### PROBLEM REQUIREMENTS
Every line from the one containing "The site on" to the one containing "Prediction: The variant" in the records below, both included, must be set down exactly, and no other line.

### DATA FOR ANALYSIS
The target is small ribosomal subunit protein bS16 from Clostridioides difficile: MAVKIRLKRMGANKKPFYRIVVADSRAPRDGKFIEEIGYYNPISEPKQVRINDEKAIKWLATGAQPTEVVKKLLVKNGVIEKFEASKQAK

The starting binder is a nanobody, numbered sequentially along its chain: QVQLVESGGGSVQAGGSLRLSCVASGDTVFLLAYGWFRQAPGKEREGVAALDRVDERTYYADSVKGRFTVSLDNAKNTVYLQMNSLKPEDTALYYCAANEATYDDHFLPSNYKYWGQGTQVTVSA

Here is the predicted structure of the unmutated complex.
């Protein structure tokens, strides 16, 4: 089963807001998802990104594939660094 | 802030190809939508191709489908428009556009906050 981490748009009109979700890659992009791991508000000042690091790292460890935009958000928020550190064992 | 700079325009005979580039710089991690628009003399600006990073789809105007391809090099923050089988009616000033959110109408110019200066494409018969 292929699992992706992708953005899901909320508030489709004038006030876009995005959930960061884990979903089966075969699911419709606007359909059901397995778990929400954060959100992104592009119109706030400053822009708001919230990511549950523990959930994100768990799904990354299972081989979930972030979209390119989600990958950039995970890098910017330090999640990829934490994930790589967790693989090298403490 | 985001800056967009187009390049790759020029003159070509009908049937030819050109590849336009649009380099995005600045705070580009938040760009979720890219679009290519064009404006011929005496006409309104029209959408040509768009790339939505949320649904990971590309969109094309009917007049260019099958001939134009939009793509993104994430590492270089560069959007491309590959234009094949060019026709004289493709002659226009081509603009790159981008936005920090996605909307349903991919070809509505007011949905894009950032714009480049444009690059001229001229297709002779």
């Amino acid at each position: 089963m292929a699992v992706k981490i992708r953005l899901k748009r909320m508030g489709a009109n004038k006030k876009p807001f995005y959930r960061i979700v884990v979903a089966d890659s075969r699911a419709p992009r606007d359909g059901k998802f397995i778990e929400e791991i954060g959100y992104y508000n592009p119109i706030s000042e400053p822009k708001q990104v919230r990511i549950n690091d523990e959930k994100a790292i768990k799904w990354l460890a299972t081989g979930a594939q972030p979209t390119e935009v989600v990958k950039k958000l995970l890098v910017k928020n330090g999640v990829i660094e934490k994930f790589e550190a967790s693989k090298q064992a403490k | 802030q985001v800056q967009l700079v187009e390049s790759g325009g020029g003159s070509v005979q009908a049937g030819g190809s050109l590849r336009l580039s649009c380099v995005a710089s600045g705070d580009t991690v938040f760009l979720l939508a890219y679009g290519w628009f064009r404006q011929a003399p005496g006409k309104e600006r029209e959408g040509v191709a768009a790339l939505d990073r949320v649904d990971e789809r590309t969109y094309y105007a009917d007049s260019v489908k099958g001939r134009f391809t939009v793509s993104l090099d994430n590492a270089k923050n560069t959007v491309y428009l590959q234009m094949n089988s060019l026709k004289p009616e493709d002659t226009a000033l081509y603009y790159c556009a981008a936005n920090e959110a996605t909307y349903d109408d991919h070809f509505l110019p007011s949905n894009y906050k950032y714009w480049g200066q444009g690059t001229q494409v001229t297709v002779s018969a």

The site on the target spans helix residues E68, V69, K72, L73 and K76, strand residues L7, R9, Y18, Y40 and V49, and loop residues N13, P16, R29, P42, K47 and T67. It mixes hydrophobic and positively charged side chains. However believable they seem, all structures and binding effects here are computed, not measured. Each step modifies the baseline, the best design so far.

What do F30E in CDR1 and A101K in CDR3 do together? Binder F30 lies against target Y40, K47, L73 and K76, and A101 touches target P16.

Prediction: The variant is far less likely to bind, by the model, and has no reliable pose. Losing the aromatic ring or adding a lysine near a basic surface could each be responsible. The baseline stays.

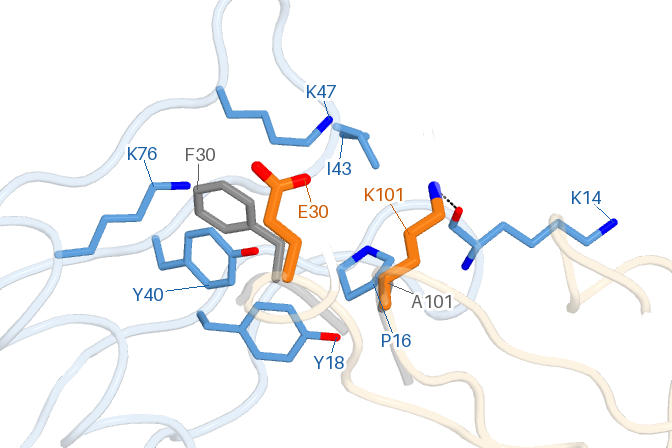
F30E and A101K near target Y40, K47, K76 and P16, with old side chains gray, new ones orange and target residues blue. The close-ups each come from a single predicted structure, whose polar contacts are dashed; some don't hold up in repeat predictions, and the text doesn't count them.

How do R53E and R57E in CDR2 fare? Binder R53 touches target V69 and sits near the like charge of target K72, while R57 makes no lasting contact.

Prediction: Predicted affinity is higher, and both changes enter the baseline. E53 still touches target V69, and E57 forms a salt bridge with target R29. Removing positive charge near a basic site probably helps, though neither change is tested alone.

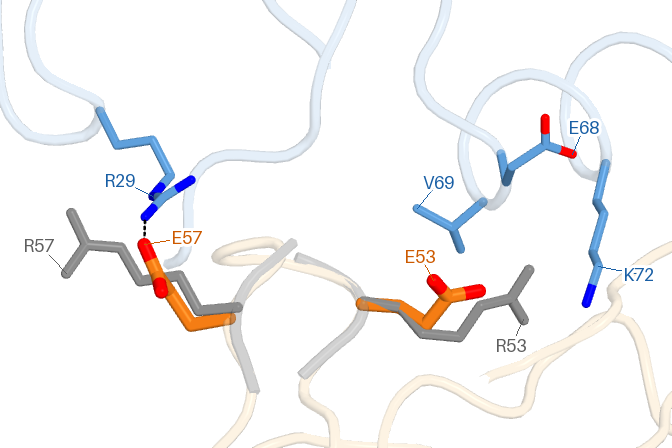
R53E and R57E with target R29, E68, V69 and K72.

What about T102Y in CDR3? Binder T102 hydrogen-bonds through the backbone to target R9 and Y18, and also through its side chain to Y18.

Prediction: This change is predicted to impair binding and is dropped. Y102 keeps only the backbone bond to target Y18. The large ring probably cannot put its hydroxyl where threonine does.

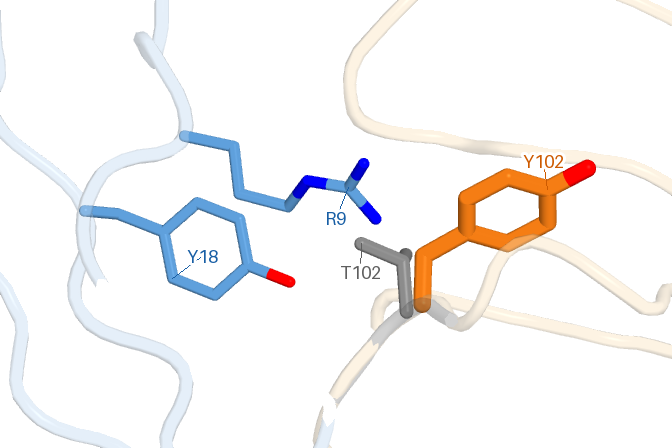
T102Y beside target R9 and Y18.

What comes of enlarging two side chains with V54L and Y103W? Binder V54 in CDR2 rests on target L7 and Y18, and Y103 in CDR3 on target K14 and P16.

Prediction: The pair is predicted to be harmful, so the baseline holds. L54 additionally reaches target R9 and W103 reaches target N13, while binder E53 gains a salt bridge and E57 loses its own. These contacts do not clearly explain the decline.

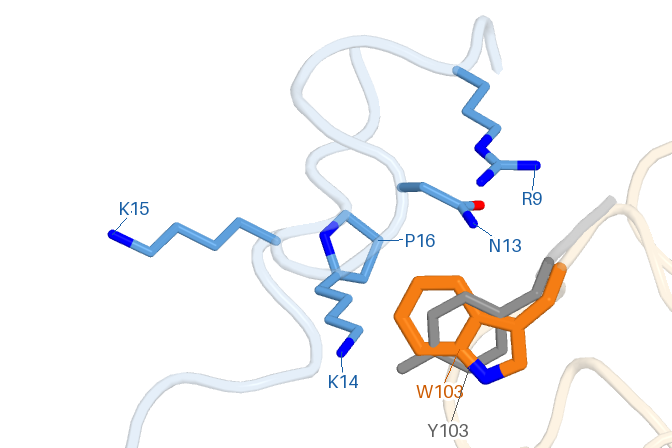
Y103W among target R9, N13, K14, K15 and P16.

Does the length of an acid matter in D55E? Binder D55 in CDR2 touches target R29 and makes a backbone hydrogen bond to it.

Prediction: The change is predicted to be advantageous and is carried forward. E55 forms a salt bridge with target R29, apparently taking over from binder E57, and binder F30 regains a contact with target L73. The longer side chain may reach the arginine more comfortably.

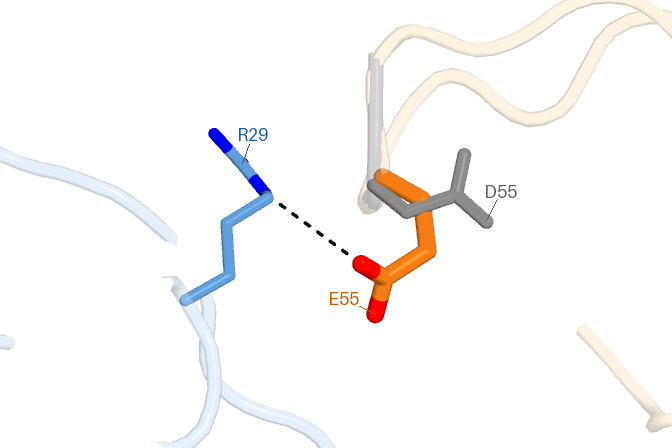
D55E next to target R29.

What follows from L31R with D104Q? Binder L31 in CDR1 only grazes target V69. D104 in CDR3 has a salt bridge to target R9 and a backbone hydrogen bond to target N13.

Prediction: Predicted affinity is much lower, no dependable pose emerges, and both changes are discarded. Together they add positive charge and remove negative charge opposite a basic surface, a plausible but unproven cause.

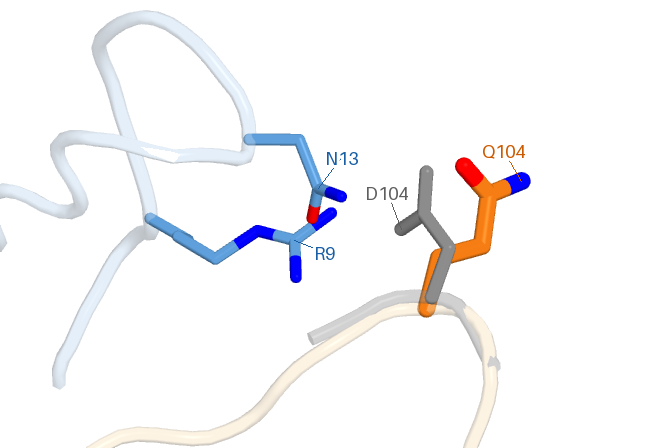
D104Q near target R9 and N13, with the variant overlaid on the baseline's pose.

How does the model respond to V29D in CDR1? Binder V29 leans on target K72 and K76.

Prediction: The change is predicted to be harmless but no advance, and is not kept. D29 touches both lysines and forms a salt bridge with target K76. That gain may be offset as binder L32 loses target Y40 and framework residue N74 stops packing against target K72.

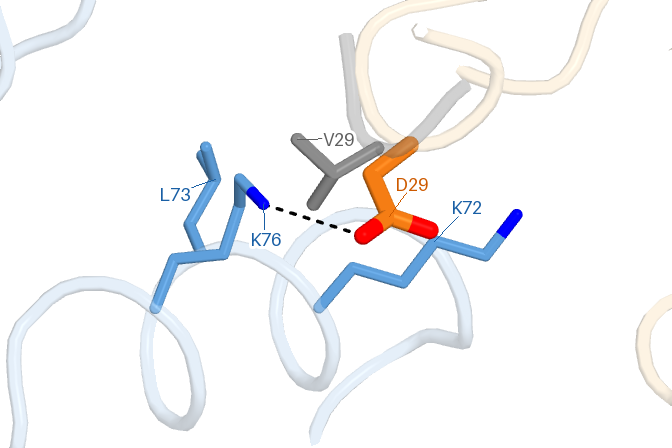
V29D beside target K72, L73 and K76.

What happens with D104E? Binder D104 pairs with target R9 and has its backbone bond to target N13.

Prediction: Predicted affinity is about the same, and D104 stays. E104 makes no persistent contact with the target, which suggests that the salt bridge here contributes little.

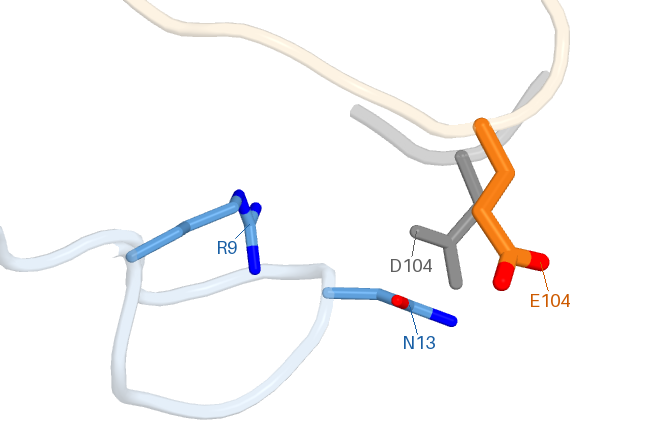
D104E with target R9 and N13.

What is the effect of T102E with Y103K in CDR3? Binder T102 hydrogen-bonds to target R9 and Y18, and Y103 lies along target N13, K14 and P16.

### EXERCISE OUTPUT
The site on the target spans helix residues E68, V69, K72, L73 and K76, strand residues L7, R9, Y18, Y40 and V49, and loop residues N13, P16, R29, P42, K47 and T67. It mixes hydrophobic and positively charged side chains. However believable they seem, all structures and binding effects here are computed, not measured. Each step modifies the baseline, the best design so far.

What do F30E in CDR1 and A101K in CDR3 do together? Binder F30 lies against target Y40, K47, L73 and K76, and A101 touches target P16.

Prediction: The variant is far less likely to bind, by the model, and has no reliable pose. Losing the aromatic ring or adding a lysine near a basic surface could each be responsible. The baseline stays.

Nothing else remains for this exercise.